Personality disorder is defined as “enduring maladaptive patterns of behavior, cognition and inner experience, exhibited across many contexts and deviating markedly from those accepted by the individual’s culture.”

And yet there is nothing “enduring” about what the term defines or the professional culture of psychologists defining it.

And the definition itself is hugely slippery, especially when it comes to the notion of the “individual’s culture.” In the USA, does that mean “American culture,” one’s “subculture(s),” the “individual’s perception of their ‘culture’,” “others’ perceptions of the individual’s perceptions,” or what?

The term personality itself is actually very nicely defined in one place on Wikipedia as, “…personality theorists present their own definitions of the word based on their theoretical positions.”

In another Wikipedia article we find that personality “defined psychologically, is the set of enduring behavioral and mental traits that distinguish human beings.”

The term is vague in itself and based on “cultural” standards that are highly ambiguous and that change all the time. What can possibly be “enduring” about that except opaqueness?

In 1952, the DSM categorized homosexuality as a “sociopathic personality disorder.” Today most in the USA think you are a bigot if you oppose gay marriage.

Not only are “authoritative” uses of the term personality and personality disorder ambiguous and protean, they are also profoundly misleading.

Unless an individual has a strong and realistic sense of how their mind works and how complex feelings and behaviors interact with mental processes, they will be susceptible to reifying their “personality,” to believing in it as if it were a real thing or their “role” in life.

Worse, they may cultivate this thing, this role, and turn it into a fetishized semiotic.

The famous Myers-Briggs personality test was originally created to “help women entering the workforce for the first time during WWII choose jobs they were most comfortable and
effective doing.” (Source)

There has been little progress or change in the field of personality testing since. They are most often used by employers to find ideal employees, most of whom (I would hope) are smart enough to figure out what the employer wants and answer accordingly.

Personality tests and metrics—as well as the simple cultural belief that an “enduring” personality exists in any of us—serve mainly to reify an impoverished way of understanding human life.

I can accept some traits as being more “enduring” than not within individuals, but even these will be highly dependent on context and what we mean by “culture.”

Shyness is generally prized in Japan and considered a mark of honesty, while in the USA it may be classified as a “personality disorder” and medicated. Strength means different things to nus and generals. Ruthlessness was considered a fundamental virtue among Bolshevik “secret police,” who also praised terrorism. Terrorism is a crime in Russia today.

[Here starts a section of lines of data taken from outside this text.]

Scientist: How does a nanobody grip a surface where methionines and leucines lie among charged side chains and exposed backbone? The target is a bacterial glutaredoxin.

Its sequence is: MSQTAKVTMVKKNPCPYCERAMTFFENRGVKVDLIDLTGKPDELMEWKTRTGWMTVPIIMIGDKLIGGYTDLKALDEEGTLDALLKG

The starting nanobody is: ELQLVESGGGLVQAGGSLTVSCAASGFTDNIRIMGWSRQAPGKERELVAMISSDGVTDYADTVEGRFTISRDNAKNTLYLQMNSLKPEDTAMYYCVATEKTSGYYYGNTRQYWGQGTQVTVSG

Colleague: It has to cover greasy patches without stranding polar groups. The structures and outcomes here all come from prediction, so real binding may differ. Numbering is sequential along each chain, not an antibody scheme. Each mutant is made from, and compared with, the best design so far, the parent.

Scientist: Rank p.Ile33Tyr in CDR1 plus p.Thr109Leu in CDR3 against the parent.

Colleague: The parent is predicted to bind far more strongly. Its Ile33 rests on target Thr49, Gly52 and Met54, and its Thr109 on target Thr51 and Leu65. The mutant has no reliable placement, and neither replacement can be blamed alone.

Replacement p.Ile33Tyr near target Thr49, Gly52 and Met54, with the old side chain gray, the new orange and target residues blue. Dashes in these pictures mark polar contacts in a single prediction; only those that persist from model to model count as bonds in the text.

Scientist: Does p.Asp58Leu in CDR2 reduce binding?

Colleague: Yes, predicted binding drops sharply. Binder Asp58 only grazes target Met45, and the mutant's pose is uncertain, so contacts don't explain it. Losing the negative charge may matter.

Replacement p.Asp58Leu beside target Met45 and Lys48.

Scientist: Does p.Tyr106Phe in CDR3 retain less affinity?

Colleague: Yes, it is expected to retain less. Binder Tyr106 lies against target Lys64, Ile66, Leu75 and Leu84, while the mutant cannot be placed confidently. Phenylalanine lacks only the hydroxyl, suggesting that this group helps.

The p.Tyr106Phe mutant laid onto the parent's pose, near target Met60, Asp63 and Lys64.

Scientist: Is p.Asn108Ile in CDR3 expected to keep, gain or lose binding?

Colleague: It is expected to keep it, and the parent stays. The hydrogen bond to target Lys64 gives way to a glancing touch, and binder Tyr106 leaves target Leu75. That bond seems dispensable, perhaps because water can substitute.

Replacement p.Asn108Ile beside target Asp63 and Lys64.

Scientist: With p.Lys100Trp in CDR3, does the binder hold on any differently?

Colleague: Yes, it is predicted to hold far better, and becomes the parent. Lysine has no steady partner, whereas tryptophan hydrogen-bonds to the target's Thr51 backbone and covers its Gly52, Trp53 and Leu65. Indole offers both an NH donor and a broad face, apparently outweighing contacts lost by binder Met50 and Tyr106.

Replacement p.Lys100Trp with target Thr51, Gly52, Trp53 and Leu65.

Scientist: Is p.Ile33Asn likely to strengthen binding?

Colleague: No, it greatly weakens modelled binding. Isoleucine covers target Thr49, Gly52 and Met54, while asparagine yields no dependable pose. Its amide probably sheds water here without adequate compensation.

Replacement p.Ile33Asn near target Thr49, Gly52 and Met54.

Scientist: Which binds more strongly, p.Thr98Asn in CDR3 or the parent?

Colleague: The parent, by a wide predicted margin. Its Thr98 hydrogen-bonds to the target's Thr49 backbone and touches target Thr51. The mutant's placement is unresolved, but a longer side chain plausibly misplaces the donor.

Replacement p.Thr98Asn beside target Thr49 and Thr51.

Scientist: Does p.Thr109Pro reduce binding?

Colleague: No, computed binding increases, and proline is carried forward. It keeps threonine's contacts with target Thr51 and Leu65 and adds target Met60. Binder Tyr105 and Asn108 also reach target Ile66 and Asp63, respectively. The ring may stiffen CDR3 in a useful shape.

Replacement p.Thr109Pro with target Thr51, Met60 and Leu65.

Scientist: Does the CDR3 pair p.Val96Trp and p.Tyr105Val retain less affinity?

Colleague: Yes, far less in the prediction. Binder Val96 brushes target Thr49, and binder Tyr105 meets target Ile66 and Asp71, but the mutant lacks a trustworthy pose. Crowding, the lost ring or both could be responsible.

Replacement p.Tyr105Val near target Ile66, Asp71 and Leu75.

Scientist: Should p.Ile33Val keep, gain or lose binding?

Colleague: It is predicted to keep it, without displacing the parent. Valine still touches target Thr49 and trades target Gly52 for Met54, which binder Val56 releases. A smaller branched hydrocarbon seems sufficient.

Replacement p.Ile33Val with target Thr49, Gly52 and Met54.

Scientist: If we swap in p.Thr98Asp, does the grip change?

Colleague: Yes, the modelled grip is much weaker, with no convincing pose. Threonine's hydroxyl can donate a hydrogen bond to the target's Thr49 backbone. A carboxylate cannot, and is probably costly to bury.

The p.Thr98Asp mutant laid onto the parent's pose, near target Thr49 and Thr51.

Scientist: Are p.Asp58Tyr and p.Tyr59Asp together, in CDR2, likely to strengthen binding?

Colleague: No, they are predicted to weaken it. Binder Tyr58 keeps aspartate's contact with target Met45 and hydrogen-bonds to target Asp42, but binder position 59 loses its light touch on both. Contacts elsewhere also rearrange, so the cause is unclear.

I am good with casual uses of the word personality, but often cringe when it is used as a serious analytical term. It is much better to see yourself as a complex matrix of cognition, perception, feeling, semiotics, language, and imperfect memory in a changing world than as a role-playing personality in a stable culture.

In an employment setting or a small subculture it can help to project a consistent “self,” but my advice is don’t take that too seriously. It will hinder more than help you.

If you are having mental or emotional problems, it is true that they may be roughly describable or classifiable in general terms, but I can all but guarantee you that you will only fix them when you see they are specific and very particular distortions or mistakes within the unique complexity of your own idiosyncratic life. Comparing yourself to generalities like personality will most likely only obscure the real problem and often make it worse.